Na entrevista, Dilma sugere que seu “legado” é a manutenção de programas sociais, o que estaria sob risco no governo de Michel Temer, instituído como parte de uma conspiração para instalar no Brasil uma “política ultraliberal em economia e conservadora em todo o resto”. A desmontagem da rede de proteção aos mais pobres seria, segundo ela, o objetivo dos “golpistas”. Dilma atribui aos adversários a intenção de fazer o que ela própria já estava realizando na prática: todos os principais programas sociais de seu governo sofreram cortes nos últimos anos, em razão da falta de dinheiro.

Especialista em destruir os fundamentos da economia, Dilma achou-se autorizada a comentar as possíveis medidas do governo Temer para tentar recuperar um pouco da racionalidade econômica que ela abandonou. Dilma disse ser “um absurdo” a possibilidade de que a imposição de um teto para os gastos públicos atinja áreas como educação. Para ela, “abrir mão de investimento nessa área, sob qualquer circunstância, é colocar o Brasil de volta no passado”. Foi esse tipo de pensamento, segundo o qual há gastos que devem ser mantidos “sob qualquer circunstância”, que condenou o Brasil a um déficit público superior a R$ 170 bilhões.

Ainda em seu universo paralelo, Dilma disse que em 2014 ninguém notou que o País já passava por uma crise, embora o descalabro estivesse claro para quem procurou se informar. “Quando é que o pessoal percebeu que tinha uma crise no Brasil, hein? A coisa mais difícil foi descobrir que tinha uma crise no Brasil”, disse ela, desafiando a inteligência alheia de forma grosseira até para seus padrões. Bastaria ler os documentos de análise da economia produzidos regularmente pelo Banco Central para constatar o desastre desde sua formação até o seu fiasco final com o episódio Joaquim Levy. Ela prefere imputar as mazelas da economia em seu governo à desaceleração da China, à queda do preço do petróleo, à seca no Sudeste e a um complô da oposição e de Eduardo Cunha, que, segundo suas palavras, é “a pessoa central do governo Temer”. Ou seja: para Dilma, se Cunha por acaso não existisse, ela ainda estaria na Presidência, e a crise, superada.

“A crise econômica é inevitável”, ensinou Dilma na entrevista. “O que não é inevitável é a combinação danosa entre crise econômica e crise política. O que aconteceu comigo? Houve uma combinação da crise econômica com uma ação política deletéria.” Segundo a petista, o Congresso, dominado por forças malignas que tinham a intenção de criar um “ambiente de impasse propício ao impeachment”, sabotou todas as “reformas” que ela queria aprovar.
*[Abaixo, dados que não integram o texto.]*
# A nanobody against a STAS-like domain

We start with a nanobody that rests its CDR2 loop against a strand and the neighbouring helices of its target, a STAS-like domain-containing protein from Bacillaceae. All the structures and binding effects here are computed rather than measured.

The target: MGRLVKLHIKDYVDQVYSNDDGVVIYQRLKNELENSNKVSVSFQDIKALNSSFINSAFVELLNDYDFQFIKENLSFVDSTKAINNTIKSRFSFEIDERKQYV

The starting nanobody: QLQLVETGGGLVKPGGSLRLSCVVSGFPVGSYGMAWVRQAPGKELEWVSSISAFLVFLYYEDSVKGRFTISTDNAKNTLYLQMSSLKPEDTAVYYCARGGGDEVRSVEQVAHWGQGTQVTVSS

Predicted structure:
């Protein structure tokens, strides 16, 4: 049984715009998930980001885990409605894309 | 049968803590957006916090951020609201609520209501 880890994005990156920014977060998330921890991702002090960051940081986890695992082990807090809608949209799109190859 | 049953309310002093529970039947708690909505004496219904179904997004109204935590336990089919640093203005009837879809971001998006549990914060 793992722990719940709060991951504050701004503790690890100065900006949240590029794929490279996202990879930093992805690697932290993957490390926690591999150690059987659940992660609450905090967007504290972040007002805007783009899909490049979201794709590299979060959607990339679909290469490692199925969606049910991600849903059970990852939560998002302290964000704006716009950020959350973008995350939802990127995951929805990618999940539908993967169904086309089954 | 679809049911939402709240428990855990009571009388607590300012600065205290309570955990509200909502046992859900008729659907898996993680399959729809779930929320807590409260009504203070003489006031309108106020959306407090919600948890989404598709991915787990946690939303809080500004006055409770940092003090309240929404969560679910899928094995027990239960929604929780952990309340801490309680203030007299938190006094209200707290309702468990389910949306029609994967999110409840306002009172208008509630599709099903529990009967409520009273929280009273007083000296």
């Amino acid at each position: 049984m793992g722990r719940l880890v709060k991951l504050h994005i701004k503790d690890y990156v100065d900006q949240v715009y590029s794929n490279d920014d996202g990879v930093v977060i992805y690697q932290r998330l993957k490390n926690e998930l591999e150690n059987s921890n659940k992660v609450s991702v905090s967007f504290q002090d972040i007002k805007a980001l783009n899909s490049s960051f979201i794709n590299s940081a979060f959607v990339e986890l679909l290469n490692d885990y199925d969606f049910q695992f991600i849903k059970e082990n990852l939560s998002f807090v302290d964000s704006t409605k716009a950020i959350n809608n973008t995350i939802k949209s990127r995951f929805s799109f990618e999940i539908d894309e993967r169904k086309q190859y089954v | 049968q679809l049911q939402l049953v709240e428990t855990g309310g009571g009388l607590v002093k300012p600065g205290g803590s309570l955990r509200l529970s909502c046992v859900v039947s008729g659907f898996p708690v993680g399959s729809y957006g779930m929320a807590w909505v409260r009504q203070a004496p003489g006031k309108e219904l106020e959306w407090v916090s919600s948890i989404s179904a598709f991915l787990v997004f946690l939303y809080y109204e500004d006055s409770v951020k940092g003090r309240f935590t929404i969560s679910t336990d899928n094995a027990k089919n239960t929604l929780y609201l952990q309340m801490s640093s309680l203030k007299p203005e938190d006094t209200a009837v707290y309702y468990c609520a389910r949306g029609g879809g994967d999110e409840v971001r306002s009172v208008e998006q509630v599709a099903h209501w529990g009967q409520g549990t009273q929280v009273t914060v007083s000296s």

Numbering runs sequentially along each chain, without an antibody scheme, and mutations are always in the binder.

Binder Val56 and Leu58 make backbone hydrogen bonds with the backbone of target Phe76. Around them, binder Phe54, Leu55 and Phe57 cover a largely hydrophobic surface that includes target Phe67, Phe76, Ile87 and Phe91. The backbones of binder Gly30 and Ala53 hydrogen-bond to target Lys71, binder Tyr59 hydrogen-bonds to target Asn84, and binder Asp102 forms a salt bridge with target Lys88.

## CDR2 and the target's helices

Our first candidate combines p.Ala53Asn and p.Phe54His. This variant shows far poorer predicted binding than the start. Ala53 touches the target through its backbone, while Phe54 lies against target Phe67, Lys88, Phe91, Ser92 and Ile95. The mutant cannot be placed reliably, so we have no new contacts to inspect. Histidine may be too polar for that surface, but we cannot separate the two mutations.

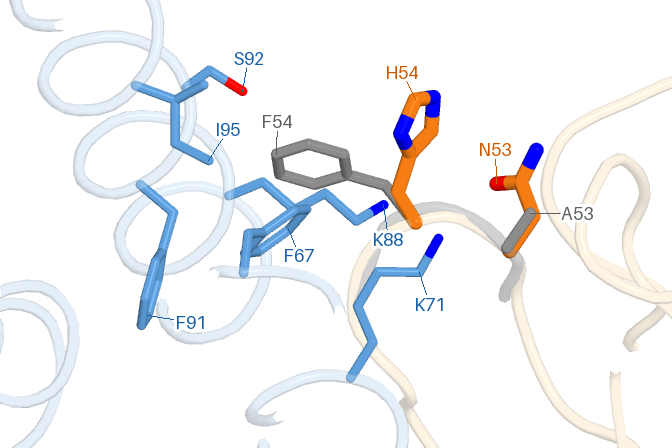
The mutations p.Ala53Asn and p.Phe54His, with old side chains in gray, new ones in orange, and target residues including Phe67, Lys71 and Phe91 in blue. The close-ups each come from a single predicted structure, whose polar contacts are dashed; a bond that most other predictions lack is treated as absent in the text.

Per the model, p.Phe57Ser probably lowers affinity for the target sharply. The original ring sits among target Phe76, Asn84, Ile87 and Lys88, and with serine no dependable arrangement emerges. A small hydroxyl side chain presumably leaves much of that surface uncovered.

Ou seja, Dilma teima em não reconhecer que o clima hostil que ela enfrentou no Congresso foi resultado de sua incrível incompetência administrativa, potencializada por descomunal inabilidade política e avassaladora arrogância. Prefere denunciar a ação de “inimigos do povo” contra seu governo.

Finalmente, convidada a dizer quais erros acha que cometeu, Dilma respondeu: “Ah, sei lá”.

As mal-ajambradas explicações de Dilma - EDITORIAL O GLOBO

O GLOBO - 31/05

Em entrevista, Dilma repete a visão delirante do ‘golpe’ e ainda defende a ideia risível de que em 2014 era muito difícil perceber que o Brasil estava em crise. Não lia jornais



Antes de ser afastada da Presidência, no início da manhã de 12 de abril, Dilma Rousseff, entrincheirada no Planalto, cumpriu uma intensa agenda de comícios indoor, em que, inflamada, repetiu a tese ilusória de que estava sendo vítima de um “golpe”.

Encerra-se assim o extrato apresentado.